OASAS had renewed NYSN's operating license in March 2013, extending it for a two-year period. If the agency is concerned about a program it can make the time of a license recertification as brief as six months. In its license review, OASAS found numerous problems, but in what is a typical process, NYSN crafted and submitted a Corrective Action Plan.
NYSN still owes the state Medicaid program nearly $1 million for previous Medicaid billing violations. In 2010, an audit by New York's Office of Medicaid Inspector General uncovered serious recordkeeping irregularities at the clinic. State officials ordered NYSN to give back $2.5 million in Medicaid "overpayments" — nearly half the claims from 2003 to 2007. The money has been gradually repaid over time by withholding part of NYSN's billings.
If the clinic ceases operation and the inspector general cannot recover the funds, the case will be referred to the Civil Recoveries unit of the Office of the Attorney General, according to a spokeswoman for the inspector general's office.
OASAS has been aware for years of many of the problems it now cites as justification for rescinding NYSN's license. In 2010, NYSN's program manager told an OASAS investigator the clinic had a "contract/agreement" with sober homes. The investigator determined the arrangement was improper, and the findings were conveyed to the attorney general, according to a spokeswoman for OASAS.
The attorney general's office declined to comment.
Asked why OASAS had not moved to revoke NYSN's license sooner, agency spokeswoman Jannette Rondo said in an email that it is "practice for OASAS to refer matters to other investigative agencies, and defer specific action during the pendency of the resultant investigations."
According to Gary Butchen, an outpatient program operator who is also a past president of the Addiction Treatment Providers Association of New York State, OASAS does not consider the sober home situation its problem.
"Their position for years has been that it's a housing issue, and they are not in the housing business," he said.
Butchen believes that closing down NYSN will do little to fix the broader problem. Sober home operators will just go to the next willing provider, he says. "[The operator] will just say 'I can give you 100 patients a day, and all you have to do is give me something on the side,'" Butchen said.
State legislators are pushing a bill that would create a pilot project to regulate and certify sober homes in Suffolk County on Long Island. "Everyone who is interested in improving the standard of sober homes are very well aware of the need for OASAS to step up and do more," said Sen. Lee Zeldin, R-Shirley, a lead sponsor of the legislation.
OASAS is also in the process of revoking the license of another Brooklyn clinic that serves a similar population of poor and indigent addicts.
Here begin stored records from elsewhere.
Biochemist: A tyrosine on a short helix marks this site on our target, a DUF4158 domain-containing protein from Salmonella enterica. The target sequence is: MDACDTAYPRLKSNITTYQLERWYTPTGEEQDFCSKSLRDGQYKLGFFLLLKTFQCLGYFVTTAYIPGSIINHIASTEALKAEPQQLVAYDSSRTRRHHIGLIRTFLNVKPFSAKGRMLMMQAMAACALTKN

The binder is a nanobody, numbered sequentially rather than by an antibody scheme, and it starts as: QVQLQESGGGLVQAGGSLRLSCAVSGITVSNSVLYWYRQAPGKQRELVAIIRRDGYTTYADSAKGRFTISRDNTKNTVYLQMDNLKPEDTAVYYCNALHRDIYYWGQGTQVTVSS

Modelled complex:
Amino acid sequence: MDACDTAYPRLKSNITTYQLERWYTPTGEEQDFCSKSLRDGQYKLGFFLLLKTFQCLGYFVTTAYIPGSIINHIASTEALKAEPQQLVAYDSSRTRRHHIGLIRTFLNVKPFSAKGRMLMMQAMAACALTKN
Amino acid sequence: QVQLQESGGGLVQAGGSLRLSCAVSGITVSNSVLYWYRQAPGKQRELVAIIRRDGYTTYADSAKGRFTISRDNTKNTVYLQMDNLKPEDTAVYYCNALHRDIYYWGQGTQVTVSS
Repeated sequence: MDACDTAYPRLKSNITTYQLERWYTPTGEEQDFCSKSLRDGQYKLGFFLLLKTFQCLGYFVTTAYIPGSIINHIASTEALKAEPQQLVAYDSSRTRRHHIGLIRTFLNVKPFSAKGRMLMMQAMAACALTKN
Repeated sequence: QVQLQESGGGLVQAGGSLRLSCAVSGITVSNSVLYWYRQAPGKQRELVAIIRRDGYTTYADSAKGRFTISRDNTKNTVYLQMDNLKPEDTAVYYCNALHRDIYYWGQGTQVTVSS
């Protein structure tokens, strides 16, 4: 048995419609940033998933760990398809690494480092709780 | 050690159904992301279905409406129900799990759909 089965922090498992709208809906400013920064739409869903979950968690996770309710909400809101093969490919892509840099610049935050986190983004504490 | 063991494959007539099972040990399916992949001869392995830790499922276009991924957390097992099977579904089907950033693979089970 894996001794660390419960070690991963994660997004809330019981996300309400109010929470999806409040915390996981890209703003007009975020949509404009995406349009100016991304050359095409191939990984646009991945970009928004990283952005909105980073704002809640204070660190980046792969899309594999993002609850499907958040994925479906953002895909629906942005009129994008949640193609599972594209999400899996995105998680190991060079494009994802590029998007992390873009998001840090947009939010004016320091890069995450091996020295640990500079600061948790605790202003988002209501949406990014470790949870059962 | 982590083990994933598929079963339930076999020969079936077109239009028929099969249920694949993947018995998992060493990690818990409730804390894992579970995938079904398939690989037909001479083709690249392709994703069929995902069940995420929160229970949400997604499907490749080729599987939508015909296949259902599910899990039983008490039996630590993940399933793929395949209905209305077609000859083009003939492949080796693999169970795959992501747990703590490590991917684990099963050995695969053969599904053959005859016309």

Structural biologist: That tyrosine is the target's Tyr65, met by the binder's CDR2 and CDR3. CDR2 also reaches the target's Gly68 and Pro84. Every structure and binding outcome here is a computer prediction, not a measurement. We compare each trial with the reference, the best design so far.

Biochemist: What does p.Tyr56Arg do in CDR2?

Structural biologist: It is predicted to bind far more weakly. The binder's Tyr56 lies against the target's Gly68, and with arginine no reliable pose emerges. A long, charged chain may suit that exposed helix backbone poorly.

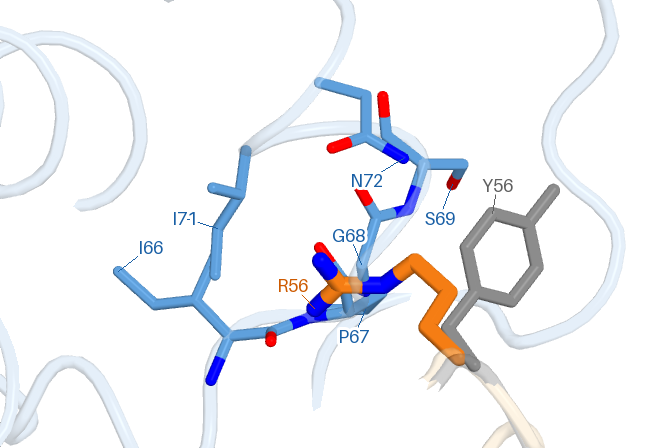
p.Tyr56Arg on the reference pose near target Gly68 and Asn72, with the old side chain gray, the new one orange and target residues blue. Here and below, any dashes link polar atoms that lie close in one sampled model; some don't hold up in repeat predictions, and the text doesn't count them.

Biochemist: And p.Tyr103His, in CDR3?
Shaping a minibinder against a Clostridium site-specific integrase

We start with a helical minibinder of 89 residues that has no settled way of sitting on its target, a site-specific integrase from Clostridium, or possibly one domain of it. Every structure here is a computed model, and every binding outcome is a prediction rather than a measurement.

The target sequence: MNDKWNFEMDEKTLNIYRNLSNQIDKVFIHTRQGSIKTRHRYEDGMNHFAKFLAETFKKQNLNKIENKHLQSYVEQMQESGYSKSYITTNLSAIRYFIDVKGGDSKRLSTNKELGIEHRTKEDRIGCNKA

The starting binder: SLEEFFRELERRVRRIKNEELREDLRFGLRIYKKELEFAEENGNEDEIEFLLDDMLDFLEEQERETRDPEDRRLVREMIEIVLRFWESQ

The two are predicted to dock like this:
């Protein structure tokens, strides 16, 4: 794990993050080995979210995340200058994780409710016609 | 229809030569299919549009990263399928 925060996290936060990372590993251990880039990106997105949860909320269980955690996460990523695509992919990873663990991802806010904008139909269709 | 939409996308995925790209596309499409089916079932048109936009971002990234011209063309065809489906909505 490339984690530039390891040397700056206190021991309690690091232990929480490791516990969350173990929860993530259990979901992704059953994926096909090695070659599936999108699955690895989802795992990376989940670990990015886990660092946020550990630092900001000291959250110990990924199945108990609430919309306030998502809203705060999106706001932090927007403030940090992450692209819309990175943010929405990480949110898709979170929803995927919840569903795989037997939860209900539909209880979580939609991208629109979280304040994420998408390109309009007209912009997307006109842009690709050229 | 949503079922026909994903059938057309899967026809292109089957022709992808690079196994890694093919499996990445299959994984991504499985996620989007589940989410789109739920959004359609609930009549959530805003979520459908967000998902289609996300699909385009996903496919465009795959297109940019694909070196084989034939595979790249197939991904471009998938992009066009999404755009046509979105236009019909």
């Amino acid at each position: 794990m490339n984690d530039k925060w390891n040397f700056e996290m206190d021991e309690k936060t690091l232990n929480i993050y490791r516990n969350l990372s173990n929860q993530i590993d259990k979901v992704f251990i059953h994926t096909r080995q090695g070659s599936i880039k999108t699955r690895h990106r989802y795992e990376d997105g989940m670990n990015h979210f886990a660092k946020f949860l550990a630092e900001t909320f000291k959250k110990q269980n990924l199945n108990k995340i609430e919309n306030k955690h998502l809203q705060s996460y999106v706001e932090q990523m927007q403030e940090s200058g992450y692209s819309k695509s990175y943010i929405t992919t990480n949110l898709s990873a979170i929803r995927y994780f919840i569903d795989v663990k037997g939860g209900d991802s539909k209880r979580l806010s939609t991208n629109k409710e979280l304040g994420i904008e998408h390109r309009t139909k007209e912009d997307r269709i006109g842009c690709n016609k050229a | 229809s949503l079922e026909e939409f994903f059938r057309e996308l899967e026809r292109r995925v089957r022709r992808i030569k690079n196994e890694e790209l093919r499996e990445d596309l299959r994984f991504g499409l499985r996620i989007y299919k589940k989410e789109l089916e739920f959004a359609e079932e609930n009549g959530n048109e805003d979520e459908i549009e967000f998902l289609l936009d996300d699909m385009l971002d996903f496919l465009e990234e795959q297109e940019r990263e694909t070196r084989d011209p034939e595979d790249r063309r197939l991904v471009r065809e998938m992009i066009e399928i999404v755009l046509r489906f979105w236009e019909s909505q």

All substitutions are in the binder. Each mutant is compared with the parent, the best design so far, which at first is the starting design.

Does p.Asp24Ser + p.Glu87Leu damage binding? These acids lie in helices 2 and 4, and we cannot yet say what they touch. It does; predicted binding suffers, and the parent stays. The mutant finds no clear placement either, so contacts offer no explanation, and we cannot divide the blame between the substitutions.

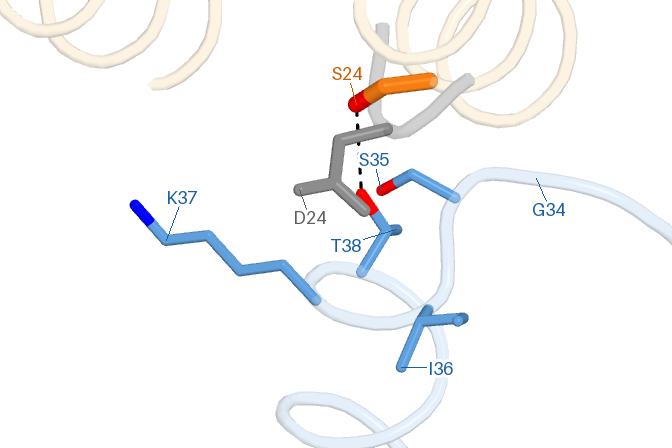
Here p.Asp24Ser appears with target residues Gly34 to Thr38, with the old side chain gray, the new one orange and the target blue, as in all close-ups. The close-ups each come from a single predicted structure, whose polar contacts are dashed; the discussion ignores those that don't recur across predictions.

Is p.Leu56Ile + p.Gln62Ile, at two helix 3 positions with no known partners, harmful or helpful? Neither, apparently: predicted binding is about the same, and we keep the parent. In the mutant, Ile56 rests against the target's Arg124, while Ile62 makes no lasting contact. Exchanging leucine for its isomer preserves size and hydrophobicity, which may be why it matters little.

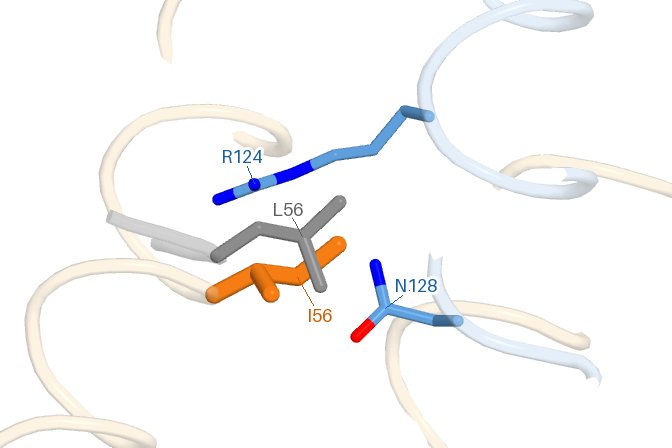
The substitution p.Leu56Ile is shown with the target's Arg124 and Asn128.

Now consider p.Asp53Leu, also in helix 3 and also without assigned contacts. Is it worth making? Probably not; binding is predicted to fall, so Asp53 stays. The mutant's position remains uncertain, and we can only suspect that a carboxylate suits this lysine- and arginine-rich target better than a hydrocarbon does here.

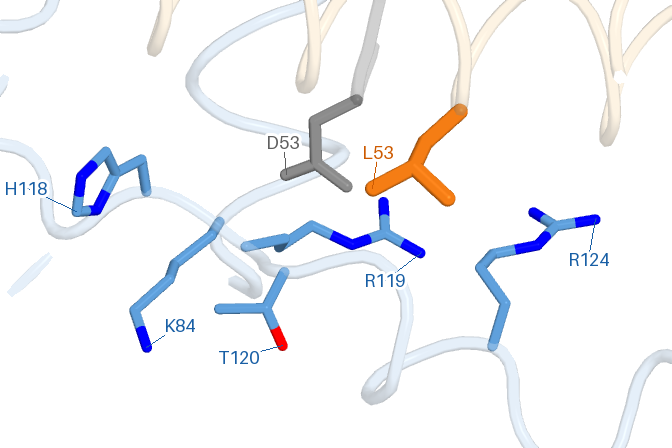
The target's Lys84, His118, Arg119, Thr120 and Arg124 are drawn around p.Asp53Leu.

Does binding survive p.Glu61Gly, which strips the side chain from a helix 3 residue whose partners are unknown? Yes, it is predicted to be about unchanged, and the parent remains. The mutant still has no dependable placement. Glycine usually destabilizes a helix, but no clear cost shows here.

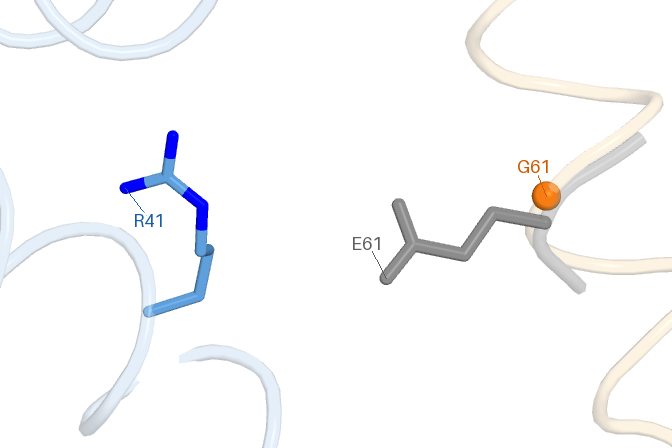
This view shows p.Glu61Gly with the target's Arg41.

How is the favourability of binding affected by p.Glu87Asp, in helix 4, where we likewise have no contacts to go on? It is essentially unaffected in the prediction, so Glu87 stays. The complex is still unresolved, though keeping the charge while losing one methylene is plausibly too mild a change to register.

State authorities have been investigating Canarsie Aware since at least 2009. That year they found that the program was forcing all its patients to attend the clinic seven days a week regardless of their individual needs. The next year, the Medicaid Inspector General's office looked at billings from 2003 to 2007 and determined the facility owed the state $6.7 million from overpayments. (The office said last week that Canarsie currently has "no open collection actions.")
OASAS forced the program to accept a monitor, who was employed from June 2010 to October 2010. In 2011, an investigation by the New York City Department of Health and Mental Hygiene triggered another review that found similar problems as well as new ones involving the program's mental health practice and its relationship with a licensed residential treatment facility.
OASAS went back into the clinic in November and December of last year. "Canarsie provided services to patients that were not clinically justified," investigators wrote in a report.
Anthony Cornachio, the executive director of Canarsie Aware, did not respond to requests for comment.
Last December, four years after its initial investigations, OASAS moved to revoke Canarsie Aware's license. Cornachio has requested an administrative hearing to challenge it. The hearing is scheduled for May 20.